Feminism, Identity, and Difference (1999), edited by Susan Hekman, focuses on a set of issues raised by contemporary feminist theory, such as identity politics and the problem of difference, and their implications for feminist politics. In Chapter One, "Identity Crises: Identity, Identity Politics and Beyond," Hekman gives an overview of the various problems created by contemporary feminist theories rooted in identity politics.

The discussion of the question of identity begins with Linda Alcoff's 1988 article, "Cultural Feminism Versus Post-Structuralism: The Identity Crisis in Feminist Theory," and the framing of the crucial issue facing feminist theory in the late twentieth century: developing a new paradigm for feminist politics that moves beyond modernist dichotomies of the self. Hekman's central claim is that "woman," conceived as a universal identity that informs feminist theory and practice, is no longer a viable basis for feminism.

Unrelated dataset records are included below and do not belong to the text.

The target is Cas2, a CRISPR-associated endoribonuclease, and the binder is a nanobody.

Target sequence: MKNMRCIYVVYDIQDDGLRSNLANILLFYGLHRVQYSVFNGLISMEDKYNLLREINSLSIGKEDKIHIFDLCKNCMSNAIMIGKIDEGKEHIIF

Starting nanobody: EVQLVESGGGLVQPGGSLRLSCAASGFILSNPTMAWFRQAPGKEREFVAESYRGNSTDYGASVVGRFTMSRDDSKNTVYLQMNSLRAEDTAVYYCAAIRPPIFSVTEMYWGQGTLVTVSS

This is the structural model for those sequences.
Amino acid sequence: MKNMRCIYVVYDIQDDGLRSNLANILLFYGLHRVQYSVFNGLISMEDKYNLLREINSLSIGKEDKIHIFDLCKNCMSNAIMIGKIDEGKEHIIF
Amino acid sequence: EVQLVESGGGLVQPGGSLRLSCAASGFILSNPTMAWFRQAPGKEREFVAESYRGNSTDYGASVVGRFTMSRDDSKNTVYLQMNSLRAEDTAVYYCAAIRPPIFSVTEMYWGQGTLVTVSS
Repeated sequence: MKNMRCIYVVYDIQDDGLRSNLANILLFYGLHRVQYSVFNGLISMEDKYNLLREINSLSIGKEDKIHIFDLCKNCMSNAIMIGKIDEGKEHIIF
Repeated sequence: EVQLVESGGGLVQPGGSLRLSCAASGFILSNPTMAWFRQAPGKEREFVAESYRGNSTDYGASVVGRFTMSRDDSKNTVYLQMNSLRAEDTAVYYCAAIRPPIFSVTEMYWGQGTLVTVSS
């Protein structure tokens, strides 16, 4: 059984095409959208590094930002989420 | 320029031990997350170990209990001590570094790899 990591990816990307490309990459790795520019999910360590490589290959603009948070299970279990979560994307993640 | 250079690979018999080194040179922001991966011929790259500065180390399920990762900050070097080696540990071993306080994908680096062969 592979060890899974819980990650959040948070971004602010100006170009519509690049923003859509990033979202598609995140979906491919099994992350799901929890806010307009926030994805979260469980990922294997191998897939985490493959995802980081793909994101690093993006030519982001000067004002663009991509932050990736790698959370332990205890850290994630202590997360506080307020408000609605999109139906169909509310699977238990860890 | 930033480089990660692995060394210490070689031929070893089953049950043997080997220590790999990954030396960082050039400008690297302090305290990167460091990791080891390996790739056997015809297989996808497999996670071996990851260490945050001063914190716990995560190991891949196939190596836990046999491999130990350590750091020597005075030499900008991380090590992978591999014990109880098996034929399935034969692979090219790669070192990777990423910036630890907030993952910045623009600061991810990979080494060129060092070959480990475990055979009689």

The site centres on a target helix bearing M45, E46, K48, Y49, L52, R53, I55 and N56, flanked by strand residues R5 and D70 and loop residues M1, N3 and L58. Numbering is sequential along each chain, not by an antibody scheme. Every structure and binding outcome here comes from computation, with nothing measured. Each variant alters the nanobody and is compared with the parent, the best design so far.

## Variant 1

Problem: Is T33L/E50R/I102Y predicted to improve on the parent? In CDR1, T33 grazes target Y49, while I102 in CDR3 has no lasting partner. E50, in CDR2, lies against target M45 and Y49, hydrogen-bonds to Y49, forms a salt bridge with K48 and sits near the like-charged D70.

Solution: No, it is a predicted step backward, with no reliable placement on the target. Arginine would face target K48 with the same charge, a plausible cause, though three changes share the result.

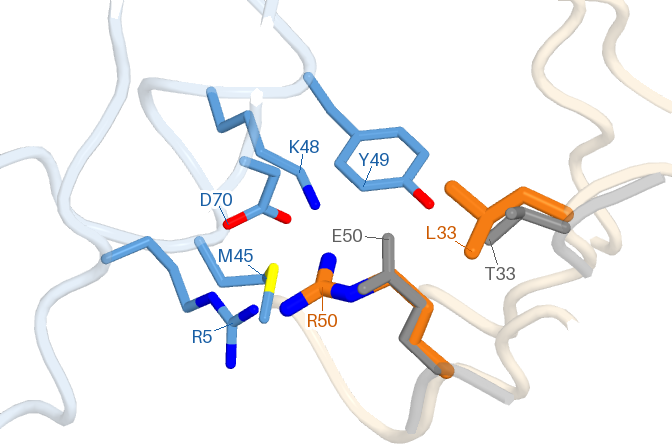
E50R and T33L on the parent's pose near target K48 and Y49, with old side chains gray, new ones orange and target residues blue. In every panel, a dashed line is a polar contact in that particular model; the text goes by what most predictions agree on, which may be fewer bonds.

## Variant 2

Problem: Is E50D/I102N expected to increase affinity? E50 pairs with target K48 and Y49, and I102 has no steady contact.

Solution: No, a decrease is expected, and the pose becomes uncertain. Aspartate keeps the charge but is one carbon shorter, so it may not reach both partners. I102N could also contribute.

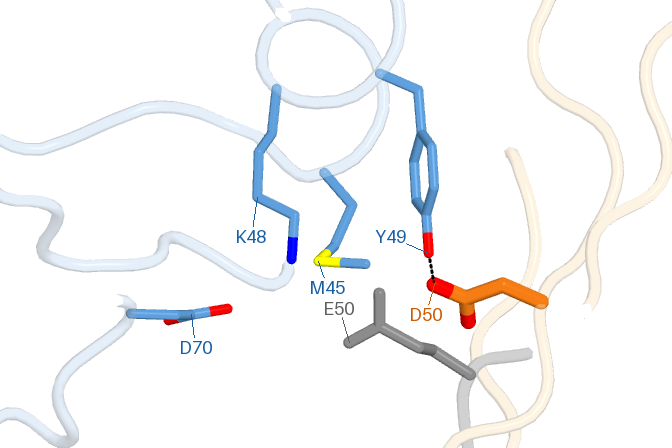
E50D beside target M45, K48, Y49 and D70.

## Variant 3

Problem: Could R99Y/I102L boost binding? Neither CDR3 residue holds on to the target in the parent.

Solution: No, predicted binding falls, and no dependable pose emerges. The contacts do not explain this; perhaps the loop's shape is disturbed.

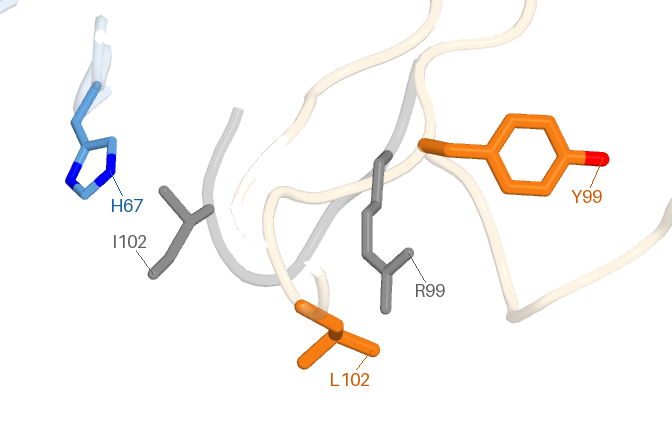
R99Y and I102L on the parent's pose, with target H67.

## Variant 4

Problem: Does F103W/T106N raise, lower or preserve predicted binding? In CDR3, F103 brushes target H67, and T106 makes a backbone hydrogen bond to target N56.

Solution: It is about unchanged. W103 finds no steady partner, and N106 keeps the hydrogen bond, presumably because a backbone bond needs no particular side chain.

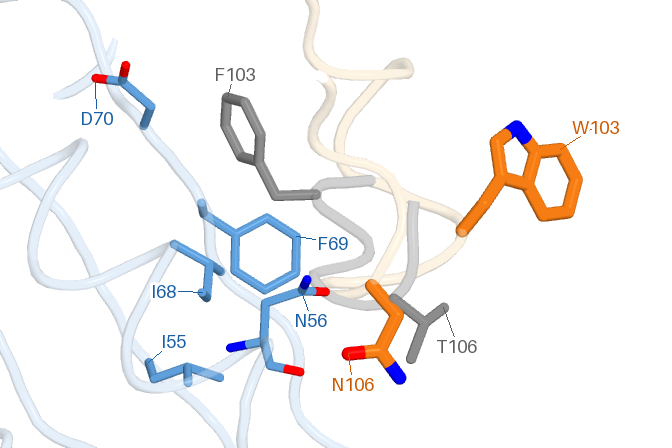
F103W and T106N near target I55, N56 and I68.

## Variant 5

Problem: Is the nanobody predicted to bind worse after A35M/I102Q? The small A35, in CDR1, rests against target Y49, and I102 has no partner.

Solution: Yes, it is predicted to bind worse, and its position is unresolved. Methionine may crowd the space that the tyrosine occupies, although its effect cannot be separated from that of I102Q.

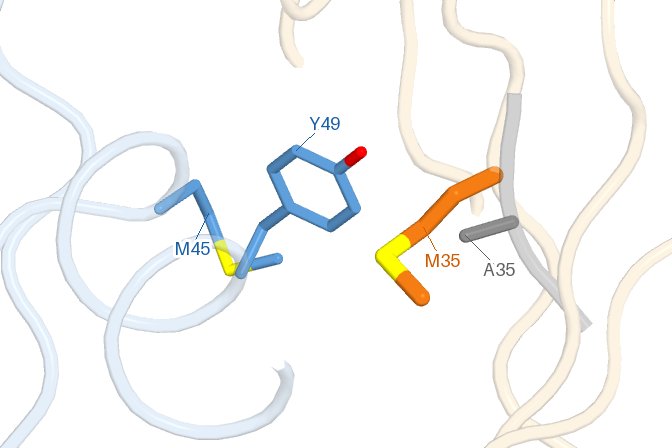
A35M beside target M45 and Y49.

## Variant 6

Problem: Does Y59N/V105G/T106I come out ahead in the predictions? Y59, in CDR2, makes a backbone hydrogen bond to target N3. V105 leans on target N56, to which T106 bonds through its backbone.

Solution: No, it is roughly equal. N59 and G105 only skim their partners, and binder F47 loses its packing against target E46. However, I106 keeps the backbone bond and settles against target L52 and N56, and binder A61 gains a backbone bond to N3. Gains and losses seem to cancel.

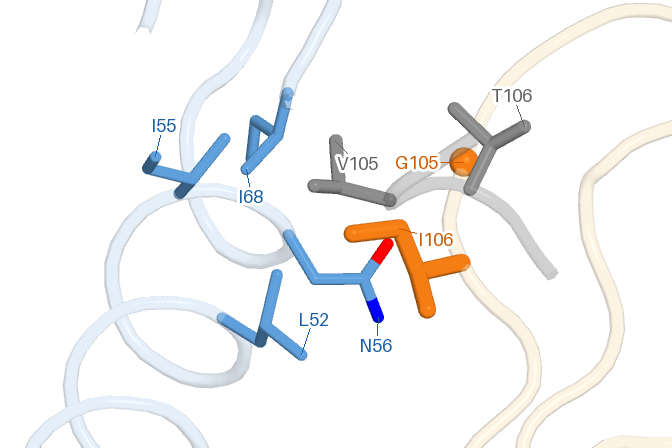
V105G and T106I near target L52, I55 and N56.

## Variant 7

Hekman provides an overview of the issues raised by identity politics to show the "morass of confusions and contradictions" (4) to which it has led. For example, she considers Robert Nozick's work (1981) a paradigmatic example of the nature of the philosophical inquiry into identity. Nozick's conception of the individual as abstract, neutral, disembodied, and devoid of social context has been challenged by several feminist critiques. But, according to Hekman, alternative conceptions of identity rooted in socially constructed views of subjectivity commit the same mistake. Hekman explains, "The presupposition of many feminist critiques of identity is a human body that is a blank state on which social texts are written. Thus, social construction is posited on a neutral abstract body that pre-exists the social" (7). Hekman's controversial claim is that feminist challenges and reformulations of the disembodied, neutral subject have merely replicated, rather than replaced, the abstract liberal individual. Hekman concludes that we need to move beyond identity politics, because any version of identity will continue to reinforce an essentializing posture. Yet, in her attempt to dispense with identity politics she overlooks a fundamental need of oppressed groups: the demand for recognition.

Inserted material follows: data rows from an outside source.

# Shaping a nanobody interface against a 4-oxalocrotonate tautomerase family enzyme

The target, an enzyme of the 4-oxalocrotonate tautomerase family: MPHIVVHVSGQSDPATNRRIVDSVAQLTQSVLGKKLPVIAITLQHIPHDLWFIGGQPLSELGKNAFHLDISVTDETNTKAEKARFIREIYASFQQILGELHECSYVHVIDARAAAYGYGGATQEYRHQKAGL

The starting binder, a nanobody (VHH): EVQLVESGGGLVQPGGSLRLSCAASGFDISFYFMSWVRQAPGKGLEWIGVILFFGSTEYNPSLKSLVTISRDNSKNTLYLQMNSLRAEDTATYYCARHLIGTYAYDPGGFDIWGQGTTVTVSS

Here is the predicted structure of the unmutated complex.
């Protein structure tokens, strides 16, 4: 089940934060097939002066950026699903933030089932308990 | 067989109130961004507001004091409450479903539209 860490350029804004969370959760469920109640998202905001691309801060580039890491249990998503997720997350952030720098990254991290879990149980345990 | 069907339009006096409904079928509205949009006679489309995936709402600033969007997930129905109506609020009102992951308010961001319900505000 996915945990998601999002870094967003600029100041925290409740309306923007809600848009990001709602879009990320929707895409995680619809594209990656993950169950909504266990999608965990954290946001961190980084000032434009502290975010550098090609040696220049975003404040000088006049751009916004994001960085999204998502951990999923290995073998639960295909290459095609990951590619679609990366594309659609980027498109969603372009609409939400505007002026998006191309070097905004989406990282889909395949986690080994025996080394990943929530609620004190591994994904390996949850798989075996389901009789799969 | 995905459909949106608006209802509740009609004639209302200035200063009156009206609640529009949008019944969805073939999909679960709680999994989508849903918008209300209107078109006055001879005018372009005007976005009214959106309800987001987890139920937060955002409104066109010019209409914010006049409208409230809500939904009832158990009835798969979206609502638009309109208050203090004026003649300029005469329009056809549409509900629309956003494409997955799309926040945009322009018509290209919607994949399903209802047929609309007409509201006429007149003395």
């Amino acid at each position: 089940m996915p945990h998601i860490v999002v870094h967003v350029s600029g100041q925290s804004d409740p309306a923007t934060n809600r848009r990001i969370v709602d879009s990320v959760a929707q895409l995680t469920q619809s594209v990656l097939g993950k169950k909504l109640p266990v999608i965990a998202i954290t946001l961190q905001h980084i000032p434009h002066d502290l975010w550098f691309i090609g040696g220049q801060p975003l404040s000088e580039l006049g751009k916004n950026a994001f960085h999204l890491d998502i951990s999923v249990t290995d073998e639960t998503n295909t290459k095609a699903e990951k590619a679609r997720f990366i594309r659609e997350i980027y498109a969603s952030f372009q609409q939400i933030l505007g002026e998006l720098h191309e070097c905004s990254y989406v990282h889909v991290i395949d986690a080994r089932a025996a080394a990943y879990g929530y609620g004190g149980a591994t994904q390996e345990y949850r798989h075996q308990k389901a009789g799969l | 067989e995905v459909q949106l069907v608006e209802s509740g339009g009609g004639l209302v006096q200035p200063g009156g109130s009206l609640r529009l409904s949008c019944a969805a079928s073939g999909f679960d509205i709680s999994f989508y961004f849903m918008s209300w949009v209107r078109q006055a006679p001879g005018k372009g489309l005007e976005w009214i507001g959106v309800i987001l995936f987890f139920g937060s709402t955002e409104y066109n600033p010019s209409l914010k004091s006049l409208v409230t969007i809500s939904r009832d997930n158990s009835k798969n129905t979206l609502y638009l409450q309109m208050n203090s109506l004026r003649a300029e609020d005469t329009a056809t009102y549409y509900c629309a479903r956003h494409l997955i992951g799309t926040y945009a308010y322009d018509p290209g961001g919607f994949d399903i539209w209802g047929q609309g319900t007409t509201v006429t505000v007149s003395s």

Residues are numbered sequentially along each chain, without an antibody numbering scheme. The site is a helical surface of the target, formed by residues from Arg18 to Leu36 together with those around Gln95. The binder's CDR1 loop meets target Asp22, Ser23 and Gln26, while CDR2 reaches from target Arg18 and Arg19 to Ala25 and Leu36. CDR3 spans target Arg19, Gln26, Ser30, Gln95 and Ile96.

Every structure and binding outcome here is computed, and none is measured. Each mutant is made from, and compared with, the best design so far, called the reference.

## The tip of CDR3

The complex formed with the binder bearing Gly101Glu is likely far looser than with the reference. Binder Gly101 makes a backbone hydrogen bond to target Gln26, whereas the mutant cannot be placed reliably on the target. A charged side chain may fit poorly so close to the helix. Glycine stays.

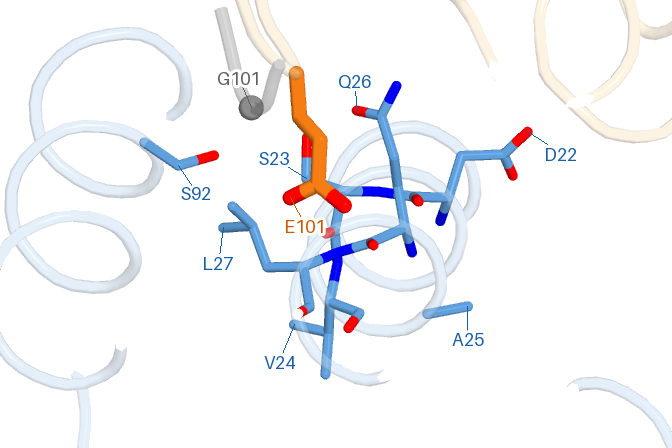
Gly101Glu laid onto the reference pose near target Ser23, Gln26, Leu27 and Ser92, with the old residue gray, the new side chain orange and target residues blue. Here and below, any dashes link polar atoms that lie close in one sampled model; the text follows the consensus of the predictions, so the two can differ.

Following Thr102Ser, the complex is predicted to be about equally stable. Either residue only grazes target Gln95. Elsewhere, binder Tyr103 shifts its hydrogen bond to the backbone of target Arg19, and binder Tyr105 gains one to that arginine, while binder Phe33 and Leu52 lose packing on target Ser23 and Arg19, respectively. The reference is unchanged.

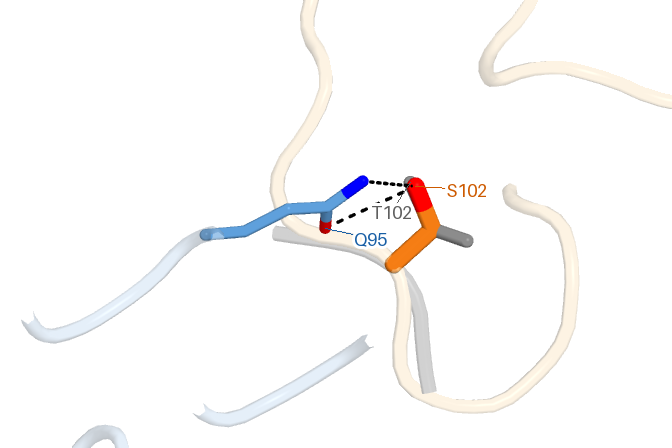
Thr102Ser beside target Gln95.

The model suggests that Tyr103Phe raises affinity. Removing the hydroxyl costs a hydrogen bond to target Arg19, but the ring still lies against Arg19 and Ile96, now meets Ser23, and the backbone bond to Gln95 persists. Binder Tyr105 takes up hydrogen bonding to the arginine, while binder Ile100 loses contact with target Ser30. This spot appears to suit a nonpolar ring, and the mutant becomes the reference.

In the chapter "Difference as an Occasion for Rights: A Feminist Rethinking of Rights, Liberalism, and Difference," Nancy Hirschman offers an alternative political solution. Hirschman argues for a revised version of liberalism based on a reformulation of rights that addresses feminist concerns for a recognition of difference. Hirschman claims that it is a mistake to view the relationship between feminism and liberalism as either inherently contradictory or as unproblematically consistent. According to Hirschman, we should recognize [End Page 170] the paradoxical relationship between feminism and liberalism: "We must simultaneously recognize that feminism cannot exist without certain key aspects of liberalism and that liberalism as it has been realized in most contemporary Western democracies is premised on women's inequality and unfreedom (33). By focusing on difference, Hirschman points the way to a reconfiguration of rights that allows for a richer and more complex recognition of differences within a rights framework.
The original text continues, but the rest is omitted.